乡村振兴战略中乡村旅游可持续发展:关联、机理与路径
2020-02-22刁统菊林德山申作兰
刁统菊,林德山,申作兰
(1.山东大学儒学高等研究院,济南250100;2.日照职业技术学院人文与旅游学院,山东日照276826;3.日照职业技术学院商学院,山东日照276826)
一、问题的提出
乡村振兴战略作为国家重大战略,是新时代满足人民美好生活需要的重要抓手,也为乡村旅游发展提供了历史机遇和行动指南。乡村旅游作为发生在乡村地理空间、与农村产业融合程度最高的旅游形式,在某种程度上可以“引导乡村振兴”[1],成为乡村振兴战略实现的有效途径之一。乡村振兴战略为乡村旅游的研究与实践提供了广阔舞台和权威的政策法理。
(一)乡村振兴研究述评
作为国家重大战略,推进乡村振兴是一个庞大的系统工程。构建实施系统工程的整体框架,必须考虑历史和现代的联系、继承和发展的关系。周立(2018)以乡村振兴实践的三阶段演进为线索,回顾了其百年演变,希求探寻新时代中国特色的乡村振兴道路[2]。张强等(2018)认为,乡村振兴的实现需要改变现有的要素配置与流动格局,变发展要素由农村单向流出为城乡双向流动,通过乡村经济新业态的培育吸纳更多的“资本下乡”“人才下乡”等[3]。温铁军(2018)进行了生态文明与比较视野下的乡村振兴战略研究,认为把气候变化等因素纳入思考,可以更充分地把握生态文明战略与乡村振兴战略的历史意义[4]。刘儒等(2020)从党的领导、农村改革、乡村治理体系、新型职业农民等角度提出了乡村振兴推进路径[5]。乡村振兴战略的实现是一个系统性工程,在逐步实施、推进的过程中,乡村振兴的“五个振兴”如何实现?乡村旅游等现代服务业如何支撑乡村振兴战略实现并获得自身的可持续发展?需要进一步研究。
(二)乡村旅游可持续发展研究述评
乡村旅游业态最早出现在欧洲,并且在20世纪70年代成为旅游产业的重要组成部分;至20世纪80、90年代,其可持续发展受到关注。布卢曼(Brohman,1996)指出,保持乡村性是乡村旅游可持续发展的关键[6]。克里斯·瑞安(Chris Ryan,2002)提出建构“新旅游”发展观,乡村旅游的可持续发展是其中重要组成部分[7]。夏普利(Sharpley,2003)提醒乡村旅游开发应该重点考虑本地社区发展的需要,“不仅要最大程度地将收益保留在本地,同时还要考虑开发力度与本地社会承载力的关系”[8]。刘怡君(Abby Liu,2006)发现,一些乡村在乡村旅游的经济收益和乡村社会承载力之间存在矛盾,这种矛盾甚至导致了乡村社区环境的退化[9]。国外乡村旅游可持续发展研究,关注的是保护乡村性、社区参与、乡村旅游的本地化等几方面问题。

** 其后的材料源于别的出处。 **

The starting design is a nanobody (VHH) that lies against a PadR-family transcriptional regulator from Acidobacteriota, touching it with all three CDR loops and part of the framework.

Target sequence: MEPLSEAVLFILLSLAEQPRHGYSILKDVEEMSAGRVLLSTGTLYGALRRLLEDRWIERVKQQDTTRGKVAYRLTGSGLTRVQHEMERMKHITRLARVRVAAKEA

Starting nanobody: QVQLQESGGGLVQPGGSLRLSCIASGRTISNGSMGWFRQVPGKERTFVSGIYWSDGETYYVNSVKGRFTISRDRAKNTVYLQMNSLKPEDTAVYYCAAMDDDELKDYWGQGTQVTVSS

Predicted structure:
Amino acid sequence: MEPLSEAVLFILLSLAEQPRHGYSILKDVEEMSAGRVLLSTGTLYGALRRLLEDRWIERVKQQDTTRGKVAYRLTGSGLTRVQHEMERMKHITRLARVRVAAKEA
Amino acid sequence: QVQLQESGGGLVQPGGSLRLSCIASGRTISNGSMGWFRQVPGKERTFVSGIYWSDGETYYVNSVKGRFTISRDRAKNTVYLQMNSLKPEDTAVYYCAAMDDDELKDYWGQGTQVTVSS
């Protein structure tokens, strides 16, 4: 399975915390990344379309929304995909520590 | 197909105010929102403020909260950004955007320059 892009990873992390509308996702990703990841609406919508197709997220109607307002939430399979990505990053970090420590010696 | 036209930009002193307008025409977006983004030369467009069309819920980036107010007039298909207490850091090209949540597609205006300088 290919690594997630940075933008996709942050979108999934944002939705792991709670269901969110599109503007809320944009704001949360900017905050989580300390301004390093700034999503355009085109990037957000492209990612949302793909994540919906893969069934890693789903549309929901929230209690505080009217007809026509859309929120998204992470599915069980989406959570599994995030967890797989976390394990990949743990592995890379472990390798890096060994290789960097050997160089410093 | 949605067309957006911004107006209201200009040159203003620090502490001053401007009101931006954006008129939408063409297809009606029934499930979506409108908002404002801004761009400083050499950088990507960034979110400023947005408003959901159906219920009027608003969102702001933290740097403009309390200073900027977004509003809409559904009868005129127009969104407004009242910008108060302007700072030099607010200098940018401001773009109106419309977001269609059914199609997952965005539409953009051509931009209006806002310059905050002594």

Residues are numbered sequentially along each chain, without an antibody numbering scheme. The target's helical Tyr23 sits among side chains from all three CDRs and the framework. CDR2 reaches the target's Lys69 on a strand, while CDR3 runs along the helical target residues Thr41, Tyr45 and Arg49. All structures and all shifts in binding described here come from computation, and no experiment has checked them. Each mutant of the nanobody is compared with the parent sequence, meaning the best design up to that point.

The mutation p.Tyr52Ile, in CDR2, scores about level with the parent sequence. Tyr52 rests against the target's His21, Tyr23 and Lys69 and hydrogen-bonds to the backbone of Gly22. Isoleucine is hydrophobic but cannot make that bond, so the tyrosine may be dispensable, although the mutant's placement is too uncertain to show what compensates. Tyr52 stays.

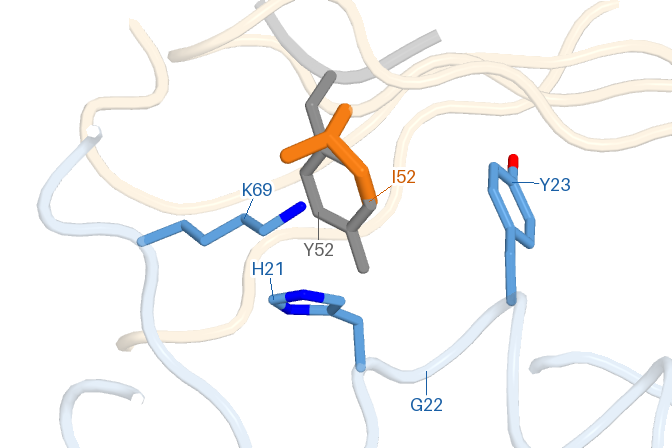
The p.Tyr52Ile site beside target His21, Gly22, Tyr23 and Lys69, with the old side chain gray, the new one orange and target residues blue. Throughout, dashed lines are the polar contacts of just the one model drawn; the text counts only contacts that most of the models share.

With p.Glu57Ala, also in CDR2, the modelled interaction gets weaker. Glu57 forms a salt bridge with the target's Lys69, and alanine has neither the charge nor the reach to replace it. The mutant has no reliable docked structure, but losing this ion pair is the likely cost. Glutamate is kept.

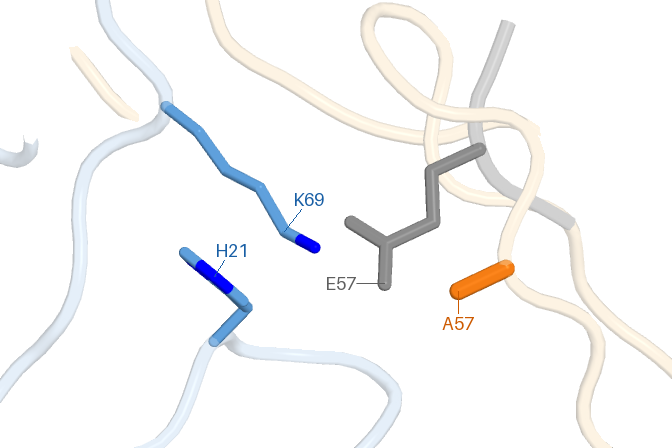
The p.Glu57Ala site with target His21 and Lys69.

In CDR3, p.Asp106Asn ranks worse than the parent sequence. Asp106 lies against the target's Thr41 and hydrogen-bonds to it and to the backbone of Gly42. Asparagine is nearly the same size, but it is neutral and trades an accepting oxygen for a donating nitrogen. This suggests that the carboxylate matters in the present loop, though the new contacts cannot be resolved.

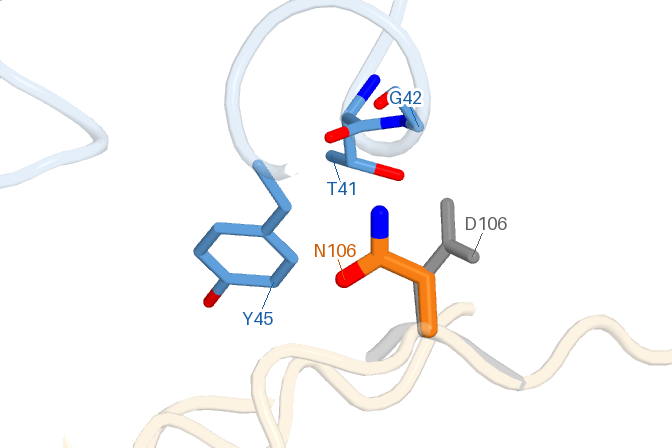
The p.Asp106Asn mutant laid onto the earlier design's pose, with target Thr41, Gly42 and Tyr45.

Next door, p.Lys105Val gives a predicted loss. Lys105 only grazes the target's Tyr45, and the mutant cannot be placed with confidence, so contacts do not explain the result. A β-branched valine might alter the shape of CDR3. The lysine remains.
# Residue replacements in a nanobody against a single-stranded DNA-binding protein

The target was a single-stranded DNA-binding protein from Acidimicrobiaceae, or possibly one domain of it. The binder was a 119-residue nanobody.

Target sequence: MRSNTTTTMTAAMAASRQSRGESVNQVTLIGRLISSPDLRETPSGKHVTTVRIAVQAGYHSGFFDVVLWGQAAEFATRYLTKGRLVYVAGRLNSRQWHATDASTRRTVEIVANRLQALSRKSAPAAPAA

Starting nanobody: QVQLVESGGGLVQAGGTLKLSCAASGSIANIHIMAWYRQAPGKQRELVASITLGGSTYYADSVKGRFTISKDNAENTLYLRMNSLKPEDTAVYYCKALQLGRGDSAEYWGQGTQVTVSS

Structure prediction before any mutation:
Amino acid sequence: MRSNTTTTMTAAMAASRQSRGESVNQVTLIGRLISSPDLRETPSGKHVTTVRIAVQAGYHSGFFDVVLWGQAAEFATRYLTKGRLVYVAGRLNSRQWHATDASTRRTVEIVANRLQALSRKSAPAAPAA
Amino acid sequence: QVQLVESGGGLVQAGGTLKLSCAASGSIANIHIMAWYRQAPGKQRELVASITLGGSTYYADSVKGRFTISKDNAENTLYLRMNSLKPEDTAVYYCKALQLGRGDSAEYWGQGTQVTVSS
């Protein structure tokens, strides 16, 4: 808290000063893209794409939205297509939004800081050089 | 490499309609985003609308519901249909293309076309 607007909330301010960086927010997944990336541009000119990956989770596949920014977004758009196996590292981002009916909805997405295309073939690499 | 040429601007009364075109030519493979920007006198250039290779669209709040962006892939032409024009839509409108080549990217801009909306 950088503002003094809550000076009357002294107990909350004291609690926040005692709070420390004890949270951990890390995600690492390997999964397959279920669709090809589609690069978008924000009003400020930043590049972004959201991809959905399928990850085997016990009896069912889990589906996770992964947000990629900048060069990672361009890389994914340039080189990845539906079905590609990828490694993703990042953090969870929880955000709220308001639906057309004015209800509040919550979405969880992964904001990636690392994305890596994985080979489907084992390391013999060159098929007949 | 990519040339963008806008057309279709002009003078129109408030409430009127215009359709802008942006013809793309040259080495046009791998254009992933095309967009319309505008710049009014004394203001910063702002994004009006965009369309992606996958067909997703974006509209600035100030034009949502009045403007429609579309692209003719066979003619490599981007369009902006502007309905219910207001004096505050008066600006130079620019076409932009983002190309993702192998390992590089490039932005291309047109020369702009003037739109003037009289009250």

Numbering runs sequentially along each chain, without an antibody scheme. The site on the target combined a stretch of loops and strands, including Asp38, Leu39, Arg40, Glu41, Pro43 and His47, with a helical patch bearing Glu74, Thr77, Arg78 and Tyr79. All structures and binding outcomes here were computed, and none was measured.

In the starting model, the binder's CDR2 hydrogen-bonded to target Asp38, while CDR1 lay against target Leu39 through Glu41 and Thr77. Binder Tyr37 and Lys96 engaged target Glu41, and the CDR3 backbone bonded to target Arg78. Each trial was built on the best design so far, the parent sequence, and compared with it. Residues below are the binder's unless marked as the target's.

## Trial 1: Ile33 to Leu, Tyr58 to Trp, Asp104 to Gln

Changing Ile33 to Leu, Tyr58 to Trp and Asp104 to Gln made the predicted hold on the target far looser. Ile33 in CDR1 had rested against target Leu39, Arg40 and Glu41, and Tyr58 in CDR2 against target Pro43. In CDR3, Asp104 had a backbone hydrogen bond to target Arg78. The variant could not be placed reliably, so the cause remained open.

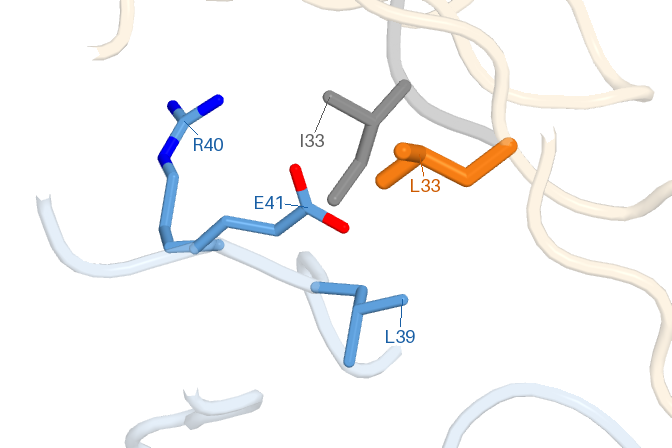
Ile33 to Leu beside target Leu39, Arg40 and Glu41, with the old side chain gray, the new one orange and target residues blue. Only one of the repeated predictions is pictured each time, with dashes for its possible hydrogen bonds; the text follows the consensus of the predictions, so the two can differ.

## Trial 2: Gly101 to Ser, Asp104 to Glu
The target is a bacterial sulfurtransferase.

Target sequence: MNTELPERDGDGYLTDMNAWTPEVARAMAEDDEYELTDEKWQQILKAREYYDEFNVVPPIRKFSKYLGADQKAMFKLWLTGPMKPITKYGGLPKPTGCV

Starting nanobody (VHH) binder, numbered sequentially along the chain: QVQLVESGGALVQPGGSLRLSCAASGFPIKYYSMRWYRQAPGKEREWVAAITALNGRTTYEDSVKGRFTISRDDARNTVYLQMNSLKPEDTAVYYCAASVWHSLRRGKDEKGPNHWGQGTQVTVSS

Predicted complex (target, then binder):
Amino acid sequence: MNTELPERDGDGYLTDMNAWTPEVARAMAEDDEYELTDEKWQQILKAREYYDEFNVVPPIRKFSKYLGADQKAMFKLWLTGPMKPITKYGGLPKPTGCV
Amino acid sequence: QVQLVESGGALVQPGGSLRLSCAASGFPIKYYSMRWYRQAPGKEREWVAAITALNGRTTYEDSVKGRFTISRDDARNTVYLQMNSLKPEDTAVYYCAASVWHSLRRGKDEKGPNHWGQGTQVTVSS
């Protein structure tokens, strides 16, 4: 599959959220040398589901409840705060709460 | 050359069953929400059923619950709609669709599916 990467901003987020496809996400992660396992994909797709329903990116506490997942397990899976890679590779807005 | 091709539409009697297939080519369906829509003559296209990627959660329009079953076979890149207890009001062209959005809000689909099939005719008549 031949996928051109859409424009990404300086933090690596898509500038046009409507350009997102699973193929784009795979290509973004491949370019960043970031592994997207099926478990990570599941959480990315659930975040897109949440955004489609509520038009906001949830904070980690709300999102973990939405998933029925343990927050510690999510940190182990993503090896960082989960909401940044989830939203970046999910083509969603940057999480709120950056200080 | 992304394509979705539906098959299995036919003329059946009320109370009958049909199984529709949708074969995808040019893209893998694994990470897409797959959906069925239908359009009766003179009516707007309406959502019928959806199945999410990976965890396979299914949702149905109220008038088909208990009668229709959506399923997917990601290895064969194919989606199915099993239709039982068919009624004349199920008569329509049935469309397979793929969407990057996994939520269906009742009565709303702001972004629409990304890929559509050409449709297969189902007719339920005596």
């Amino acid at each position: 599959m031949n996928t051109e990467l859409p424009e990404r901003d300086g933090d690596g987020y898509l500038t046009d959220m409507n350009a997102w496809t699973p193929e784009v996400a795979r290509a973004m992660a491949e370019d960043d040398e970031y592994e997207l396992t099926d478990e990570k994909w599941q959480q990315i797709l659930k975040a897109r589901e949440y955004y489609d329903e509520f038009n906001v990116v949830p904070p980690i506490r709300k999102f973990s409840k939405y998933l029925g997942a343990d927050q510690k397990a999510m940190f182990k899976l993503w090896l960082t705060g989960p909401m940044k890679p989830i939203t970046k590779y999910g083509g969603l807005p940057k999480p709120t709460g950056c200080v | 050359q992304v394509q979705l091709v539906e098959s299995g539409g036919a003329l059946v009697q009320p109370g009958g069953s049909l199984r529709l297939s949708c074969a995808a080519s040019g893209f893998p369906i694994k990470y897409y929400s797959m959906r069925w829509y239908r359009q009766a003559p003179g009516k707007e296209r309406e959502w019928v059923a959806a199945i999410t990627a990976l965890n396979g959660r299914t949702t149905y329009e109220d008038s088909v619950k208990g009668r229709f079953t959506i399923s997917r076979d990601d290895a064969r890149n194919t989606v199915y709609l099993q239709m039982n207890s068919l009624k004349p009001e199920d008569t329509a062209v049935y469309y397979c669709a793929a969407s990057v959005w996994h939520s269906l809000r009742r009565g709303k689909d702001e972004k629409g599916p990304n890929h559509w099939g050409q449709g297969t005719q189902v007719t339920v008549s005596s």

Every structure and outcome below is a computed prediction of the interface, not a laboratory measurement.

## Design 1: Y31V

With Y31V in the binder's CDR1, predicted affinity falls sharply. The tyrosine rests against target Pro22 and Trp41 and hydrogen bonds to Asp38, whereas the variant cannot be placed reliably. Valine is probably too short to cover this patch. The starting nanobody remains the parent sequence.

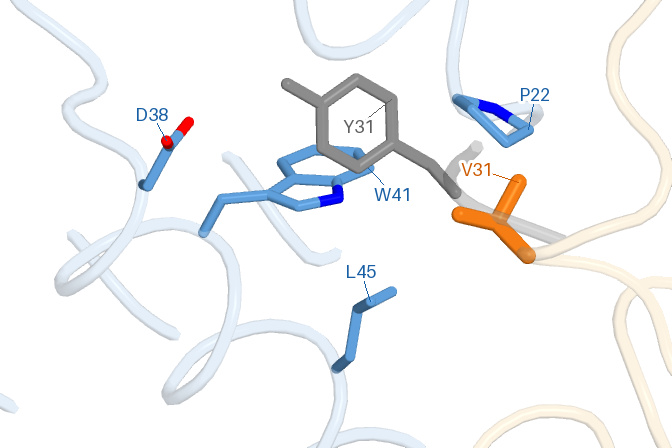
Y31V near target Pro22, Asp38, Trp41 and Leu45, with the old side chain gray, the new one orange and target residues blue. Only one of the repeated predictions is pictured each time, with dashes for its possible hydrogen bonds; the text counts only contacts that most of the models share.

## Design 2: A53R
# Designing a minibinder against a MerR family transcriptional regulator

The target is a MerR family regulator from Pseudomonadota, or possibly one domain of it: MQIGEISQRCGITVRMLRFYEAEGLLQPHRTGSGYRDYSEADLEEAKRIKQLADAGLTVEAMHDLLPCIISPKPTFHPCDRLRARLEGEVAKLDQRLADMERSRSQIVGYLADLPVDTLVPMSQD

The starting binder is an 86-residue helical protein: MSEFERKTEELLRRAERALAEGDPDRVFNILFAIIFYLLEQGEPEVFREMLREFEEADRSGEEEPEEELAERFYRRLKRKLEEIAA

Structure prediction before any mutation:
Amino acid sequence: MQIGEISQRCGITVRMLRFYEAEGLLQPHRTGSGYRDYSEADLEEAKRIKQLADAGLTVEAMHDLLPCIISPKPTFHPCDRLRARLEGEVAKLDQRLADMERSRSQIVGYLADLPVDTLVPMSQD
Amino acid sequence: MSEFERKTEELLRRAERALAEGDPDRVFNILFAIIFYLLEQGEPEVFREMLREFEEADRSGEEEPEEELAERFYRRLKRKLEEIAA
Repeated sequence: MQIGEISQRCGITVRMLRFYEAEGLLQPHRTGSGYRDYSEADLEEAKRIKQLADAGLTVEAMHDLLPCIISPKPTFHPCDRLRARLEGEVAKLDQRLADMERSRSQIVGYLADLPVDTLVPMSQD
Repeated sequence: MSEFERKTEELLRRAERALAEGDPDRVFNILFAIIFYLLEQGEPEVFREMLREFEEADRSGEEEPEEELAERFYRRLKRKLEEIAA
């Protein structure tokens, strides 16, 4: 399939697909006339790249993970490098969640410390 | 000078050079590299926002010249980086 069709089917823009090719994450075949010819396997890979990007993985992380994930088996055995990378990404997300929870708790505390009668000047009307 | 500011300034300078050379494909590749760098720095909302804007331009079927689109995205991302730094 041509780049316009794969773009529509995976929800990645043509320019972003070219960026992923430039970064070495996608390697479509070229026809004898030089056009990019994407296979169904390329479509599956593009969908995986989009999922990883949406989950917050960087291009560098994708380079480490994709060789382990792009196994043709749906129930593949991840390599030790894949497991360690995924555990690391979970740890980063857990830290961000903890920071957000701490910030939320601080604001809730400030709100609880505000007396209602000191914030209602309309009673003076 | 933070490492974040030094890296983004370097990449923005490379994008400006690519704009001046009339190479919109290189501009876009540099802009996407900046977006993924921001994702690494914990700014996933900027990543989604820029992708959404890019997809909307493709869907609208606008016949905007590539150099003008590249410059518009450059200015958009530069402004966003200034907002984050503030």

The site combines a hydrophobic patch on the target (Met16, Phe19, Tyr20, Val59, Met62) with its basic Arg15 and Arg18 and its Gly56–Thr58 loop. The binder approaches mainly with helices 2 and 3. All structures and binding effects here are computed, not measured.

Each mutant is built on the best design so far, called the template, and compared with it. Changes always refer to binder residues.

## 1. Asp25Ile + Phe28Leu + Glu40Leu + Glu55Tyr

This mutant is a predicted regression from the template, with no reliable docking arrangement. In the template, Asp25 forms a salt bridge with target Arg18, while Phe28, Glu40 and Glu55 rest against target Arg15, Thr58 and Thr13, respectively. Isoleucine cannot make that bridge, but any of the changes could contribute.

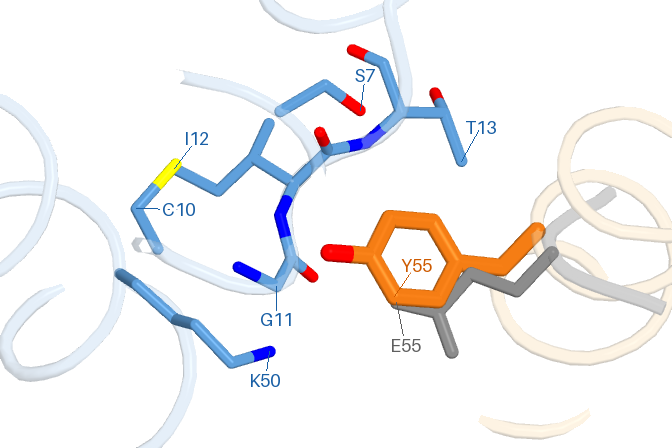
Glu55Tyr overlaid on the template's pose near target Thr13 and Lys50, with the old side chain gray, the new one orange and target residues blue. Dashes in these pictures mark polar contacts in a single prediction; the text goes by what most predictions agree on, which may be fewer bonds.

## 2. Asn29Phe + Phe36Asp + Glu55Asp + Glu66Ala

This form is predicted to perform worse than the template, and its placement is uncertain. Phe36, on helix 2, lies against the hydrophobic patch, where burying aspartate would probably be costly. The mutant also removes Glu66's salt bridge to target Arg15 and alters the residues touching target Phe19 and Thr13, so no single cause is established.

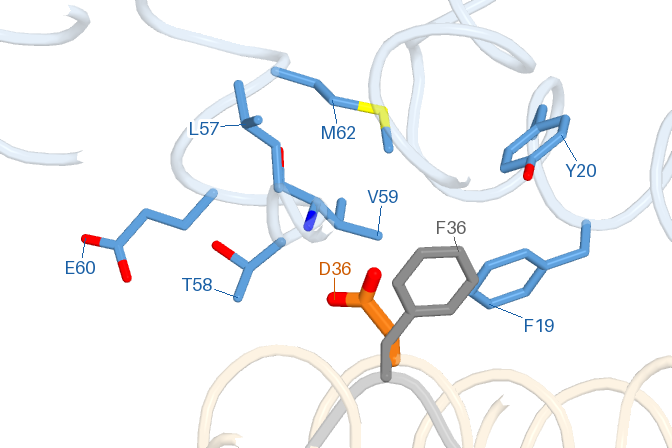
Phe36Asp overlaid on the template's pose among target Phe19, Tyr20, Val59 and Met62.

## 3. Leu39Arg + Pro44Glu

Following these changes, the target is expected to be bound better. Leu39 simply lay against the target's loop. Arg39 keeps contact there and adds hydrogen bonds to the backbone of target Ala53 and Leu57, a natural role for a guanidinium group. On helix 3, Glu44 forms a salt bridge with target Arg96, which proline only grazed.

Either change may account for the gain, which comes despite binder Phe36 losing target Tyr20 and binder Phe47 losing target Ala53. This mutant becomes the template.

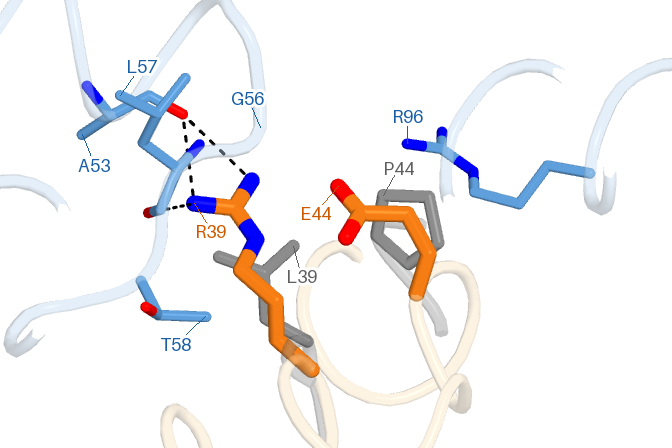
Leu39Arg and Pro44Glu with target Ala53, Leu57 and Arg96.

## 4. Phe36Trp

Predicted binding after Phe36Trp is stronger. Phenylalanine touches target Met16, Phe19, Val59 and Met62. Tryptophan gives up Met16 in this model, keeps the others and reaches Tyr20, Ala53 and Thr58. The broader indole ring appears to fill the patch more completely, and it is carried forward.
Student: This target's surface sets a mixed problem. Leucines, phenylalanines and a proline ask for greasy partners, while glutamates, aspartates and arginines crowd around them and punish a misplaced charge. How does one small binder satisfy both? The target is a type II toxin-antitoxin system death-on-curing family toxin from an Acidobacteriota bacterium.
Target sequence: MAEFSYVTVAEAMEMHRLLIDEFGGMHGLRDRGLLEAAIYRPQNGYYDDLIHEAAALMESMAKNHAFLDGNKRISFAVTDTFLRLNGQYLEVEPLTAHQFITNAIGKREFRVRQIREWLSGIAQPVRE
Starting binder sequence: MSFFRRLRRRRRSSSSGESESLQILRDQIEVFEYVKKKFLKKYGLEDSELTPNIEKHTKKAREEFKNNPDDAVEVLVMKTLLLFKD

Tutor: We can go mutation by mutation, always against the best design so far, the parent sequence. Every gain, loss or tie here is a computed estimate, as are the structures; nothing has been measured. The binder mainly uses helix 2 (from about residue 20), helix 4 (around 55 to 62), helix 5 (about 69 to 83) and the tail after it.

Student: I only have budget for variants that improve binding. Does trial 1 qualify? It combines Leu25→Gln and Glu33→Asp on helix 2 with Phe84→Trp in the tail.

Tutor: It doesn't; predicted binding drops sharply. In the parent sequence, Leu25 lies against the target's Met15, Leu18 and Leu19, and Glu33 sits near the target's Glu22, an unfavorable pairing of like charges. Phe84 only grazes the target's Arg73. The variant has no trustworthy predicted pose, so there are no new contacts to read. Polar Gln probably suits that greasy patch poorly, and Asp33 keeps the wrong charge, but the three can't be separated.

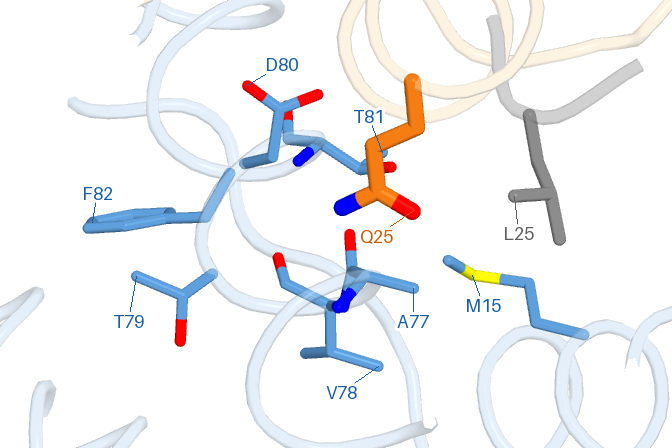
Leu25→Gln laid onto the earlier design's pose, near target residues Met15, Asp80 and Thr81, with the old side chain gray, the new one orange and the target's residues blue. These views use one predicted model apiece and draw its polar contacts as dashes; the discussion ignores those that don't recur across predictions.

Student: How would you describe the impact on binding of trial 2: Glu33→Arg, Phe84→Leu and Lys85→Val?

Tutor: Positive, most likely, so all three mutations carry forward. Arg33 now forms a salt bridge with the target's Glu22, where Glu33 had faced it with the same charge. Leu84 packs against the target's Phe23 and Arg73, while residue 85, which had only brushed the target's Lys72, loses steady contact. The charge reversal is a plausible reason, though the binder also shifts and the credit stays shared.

国内乡村旅游可持续发展自21世纪初开始受到关注。邹统钎等(2006)探讨了乡村旅游可持续发展的动力机制与政府规制,认为“应坚持产业链本地化和经营者共生化以保证乡村旅游可持续发展”[10]。左晓斯(2010)认为,解决乡村旅游可持续发展的根本出路就在于经济重构、社区参与及政府的重新定位[11]。谢彦君(2017)呼吁“呵护‘姆庇之家’,重塑乡村旅游可持续发展新理念”[12]。鲍黎丝等(2019)提出,乡土文化遗产保护是乡村旅游的可持续发展重要载体[13]。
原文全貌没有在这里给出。